Esta lista la debí hacer después de Cosas que pasaron en mis 20, pero la pereza hizo mella en mí y lo dejé pasar durante algo más de año y medio dos años. Es más, curiosamente cosas como viajar muy lejos, irme a vivir solo, comprarme un coche o volver a jugar a baloncesto, ya han pasado mientras tanto. Ahí va:

  • Ver auroras boreales. Ya sea en Finlandia, Islandia…
  • Volver a Tallín.
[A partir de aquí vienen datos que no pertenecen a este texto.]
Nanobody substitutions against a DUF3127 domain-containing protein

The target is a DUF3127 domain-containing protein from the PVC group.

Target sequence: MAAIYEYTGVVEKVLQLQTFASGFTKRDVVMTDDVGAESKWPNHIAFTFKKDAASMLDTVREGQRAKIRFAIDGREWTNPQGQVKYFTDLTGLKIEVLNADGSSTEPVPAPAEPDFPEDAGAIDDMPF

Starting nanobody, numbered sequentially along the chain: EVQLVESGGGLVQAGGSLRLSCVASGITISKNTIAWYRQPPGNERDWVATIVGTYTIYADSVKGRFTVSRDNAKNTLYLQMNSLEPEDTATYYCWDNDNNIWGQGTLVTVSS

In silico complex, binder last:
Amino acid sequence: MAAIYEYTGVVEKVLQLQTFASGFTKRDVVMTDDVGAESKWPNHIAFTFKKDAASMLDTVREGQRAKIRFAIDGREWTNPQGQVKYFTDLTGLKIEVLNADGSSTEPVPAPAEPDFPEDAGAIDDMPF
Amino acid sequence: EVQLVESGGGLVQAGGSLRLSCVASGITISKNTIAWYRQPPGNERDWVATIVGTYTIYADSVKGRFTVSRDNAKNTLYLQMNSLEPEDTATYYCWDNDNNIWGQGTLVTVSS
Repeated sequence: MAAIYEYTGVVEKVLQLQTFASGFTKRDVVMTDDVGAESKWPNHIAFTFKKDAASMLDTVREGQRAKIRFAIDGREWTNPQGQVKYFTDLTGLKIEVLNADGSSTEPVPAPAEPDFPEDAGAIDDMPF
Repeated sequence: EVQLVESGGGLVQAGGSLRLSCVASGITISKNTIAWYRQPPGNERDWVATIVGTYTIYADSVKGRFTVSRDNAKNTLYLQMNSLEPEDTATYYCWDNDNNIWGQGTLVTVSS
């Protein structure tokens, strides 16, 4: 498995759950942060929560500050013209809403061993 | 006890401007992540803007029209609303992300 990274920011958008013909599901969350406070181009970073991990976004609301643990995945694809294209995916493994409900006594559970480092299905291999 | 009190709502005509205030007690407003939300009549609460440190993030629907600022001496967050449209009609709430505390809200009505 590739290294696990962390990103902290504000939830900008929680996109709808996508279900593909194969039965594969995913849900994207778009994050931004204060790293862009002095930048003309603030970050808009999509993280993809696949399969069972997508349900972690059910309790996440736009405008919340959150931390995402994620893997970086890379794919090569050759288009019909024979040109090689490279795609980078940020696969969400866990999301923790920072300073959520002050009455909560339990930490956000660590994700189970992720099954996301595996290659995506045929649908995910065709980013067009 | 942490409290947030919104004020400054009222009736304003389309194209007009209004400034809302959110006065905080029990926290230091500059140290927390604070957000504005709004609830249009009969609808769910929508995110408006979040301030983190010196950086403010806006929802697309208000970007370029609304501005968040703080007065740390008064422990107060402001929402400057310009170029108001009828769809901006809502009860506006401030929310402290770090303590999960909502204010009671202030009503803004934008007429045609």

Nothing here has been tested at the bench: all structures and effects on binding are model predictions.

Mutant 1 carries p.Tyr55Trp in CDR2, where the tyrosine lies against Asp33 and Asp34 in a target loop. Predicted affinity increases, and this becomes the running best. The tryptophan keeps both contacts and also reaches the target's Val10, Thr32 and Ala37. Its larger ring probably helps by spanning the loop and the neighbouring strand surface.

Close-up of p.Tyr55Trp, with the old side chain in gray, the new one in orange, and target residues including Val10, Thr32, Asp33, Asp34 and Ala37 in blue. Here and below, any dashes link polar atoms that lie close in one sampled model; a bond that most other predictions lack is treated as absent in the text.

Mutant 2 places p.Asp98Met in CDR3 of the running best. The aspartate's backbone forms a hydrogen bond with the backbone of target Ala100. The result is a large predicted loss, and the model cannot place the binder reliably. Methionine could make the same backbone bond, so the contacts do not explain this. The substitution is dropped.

Me gustó la ciudad, aun no viendo demasiados monumentos o lugares, tengo el recuerdo de sentir que todo era muy bello.
  • Pasar un fin de año fuera de la ciudad en la que esté viviendo habitualmente.
  • Ir a un concierto de MClan (a ser posible, sin que me pase nada; porque vaya gafe que tengo con esto).
  • Ir a un concierto de Vetusta Morla.
  • Visitar otro continente en el que no haya estado.
  • Visitar EEUU.
  • Comprar un coche.
  • Vivir en otro lugar durante algunos meses.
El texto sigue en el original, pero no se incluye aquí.